Known safety signals from Phase 1

Adverse events reported in the Teichman et al. 2006 trial were dose-dependent and most common at 90–120 μg/kg [1]. No serious adverse events were attributed to study drug at 30 or 60 μg/kg. The trial was conducted as a Phase 1 safety study; it was not powered to detect rare or long-term adverse events.

ConjuChem Biotechnologies discontinued Phase 2 development of CJC-1295 following the death of one trial participant, which was evaluated and deemed unrelated to the study drug. No Phase 3 data was generated. No long-term human safety dataset exists.
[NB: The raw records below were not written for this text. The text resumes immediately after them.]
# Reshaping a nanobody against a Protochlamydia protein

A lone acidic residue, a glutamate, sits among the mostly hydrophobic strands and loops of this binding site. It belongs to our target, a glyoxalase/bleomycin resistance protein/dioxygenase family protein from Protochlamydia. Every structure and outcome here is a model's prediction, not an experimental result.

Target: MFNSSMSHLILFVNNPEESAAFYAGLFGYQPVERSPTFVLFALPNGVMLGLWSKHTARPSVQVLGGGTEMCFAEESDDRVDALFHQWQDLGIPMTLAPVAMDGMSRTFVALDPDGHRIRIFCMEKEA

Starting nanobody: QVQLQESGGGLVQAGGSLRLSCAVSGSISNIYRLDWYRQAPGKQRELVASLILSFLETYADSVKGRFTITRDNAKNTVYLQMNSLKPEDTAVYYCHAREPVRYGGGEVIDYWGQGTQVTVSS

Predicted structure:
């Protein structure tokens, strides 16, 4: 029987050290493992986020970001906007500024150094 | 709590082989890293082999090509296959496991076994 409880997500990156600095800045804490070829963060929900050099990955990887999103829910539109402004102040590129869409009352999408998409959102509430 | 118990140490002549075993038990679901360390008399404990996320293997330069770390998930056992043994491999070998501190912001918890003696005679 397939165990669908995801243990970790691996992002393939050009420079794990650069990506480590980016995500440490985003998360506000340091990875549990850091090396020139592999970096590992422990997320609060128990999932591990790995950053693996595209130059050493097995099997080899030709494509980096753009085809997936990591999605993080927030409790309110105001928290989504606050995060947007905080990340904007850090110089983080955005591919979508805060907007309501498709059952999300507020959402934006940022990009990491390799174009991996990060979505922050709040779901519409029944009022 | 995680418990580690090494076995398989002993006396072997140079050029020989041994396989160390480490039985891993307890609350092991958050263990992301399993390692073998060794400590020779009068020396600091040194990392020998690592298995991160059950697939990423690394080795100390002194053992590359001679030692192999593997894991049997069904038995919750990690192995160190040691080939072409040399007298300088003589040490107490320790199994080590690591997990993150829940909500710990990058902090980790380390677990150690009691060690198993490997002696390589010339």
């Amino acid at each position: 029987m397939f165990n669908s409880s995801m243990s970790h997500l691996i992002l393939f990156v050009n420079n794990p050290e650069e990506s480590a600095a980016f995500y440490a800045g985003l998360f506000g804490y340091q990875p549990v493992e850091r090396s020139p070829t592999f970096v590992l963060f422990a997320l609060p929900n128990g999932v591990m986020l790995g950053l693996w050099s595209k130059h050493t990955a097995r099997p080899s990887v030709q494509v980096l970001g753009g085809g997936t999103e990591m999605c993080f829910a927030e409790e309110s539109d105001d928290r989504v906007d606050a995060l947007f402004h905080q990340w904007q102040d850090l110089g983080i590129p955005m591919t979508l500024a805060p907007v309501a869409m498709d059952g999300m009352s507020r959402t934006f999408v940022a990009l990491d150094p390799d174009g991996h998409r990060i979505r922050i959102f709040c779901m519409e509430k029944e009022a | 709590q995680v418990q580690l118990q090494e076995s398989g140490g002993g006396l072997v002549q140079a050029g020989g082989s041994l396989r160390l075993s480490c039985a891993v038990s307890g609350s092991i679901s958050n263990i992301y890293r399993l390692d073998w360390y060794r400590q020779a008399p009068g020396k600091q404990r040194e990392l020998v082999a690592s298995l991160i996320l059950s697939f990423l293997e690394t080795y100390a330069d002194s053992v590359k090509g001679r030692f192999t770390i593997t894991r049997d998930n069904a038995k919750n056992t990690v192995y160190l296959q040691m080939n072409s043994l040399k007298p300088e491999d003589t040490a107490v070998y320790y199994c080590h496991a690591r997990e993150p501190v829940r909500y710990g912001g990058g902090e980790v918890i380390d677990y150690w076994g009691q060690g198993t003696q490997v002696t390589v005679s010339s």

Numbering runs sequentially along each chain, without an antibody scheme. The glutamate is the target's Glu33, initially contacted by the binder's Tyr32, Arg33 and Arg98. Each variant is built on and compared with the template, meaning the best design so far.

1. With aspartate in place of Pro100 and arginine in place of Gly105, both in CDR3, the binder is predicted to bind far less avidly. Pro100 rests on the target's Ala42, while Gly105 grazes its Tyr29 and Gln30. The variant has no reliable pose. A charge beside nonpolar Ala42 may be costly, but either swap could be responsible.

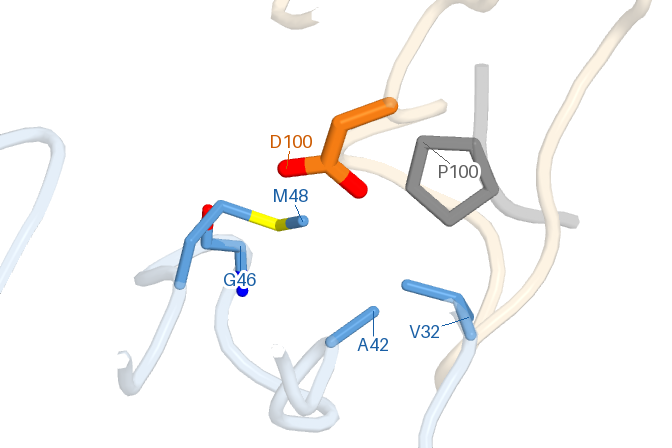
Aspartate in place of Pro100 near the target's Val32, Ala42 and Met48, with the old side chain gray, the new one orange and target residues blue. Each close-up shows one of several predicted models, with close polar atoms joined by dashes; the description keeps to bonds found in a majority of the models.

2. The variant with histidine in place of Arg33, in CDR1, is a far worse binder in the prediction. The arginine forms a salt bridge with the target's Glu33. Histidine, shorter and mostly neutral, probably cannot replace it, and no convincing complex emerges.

Theoretical concerns identified in the literature include glucose dysregulation and insulin resistance from sustained GH elevation, potential oncogenic risk (IGF-1 is a mitogen and sustained supraphysiological levels are associated with cancer risk in epidemiological studies), and acromegalic features with chronic supraphysiological dosing [18]. These concerns have not been systematically evaluated for CJC-1295 at research doses in controlled human studies.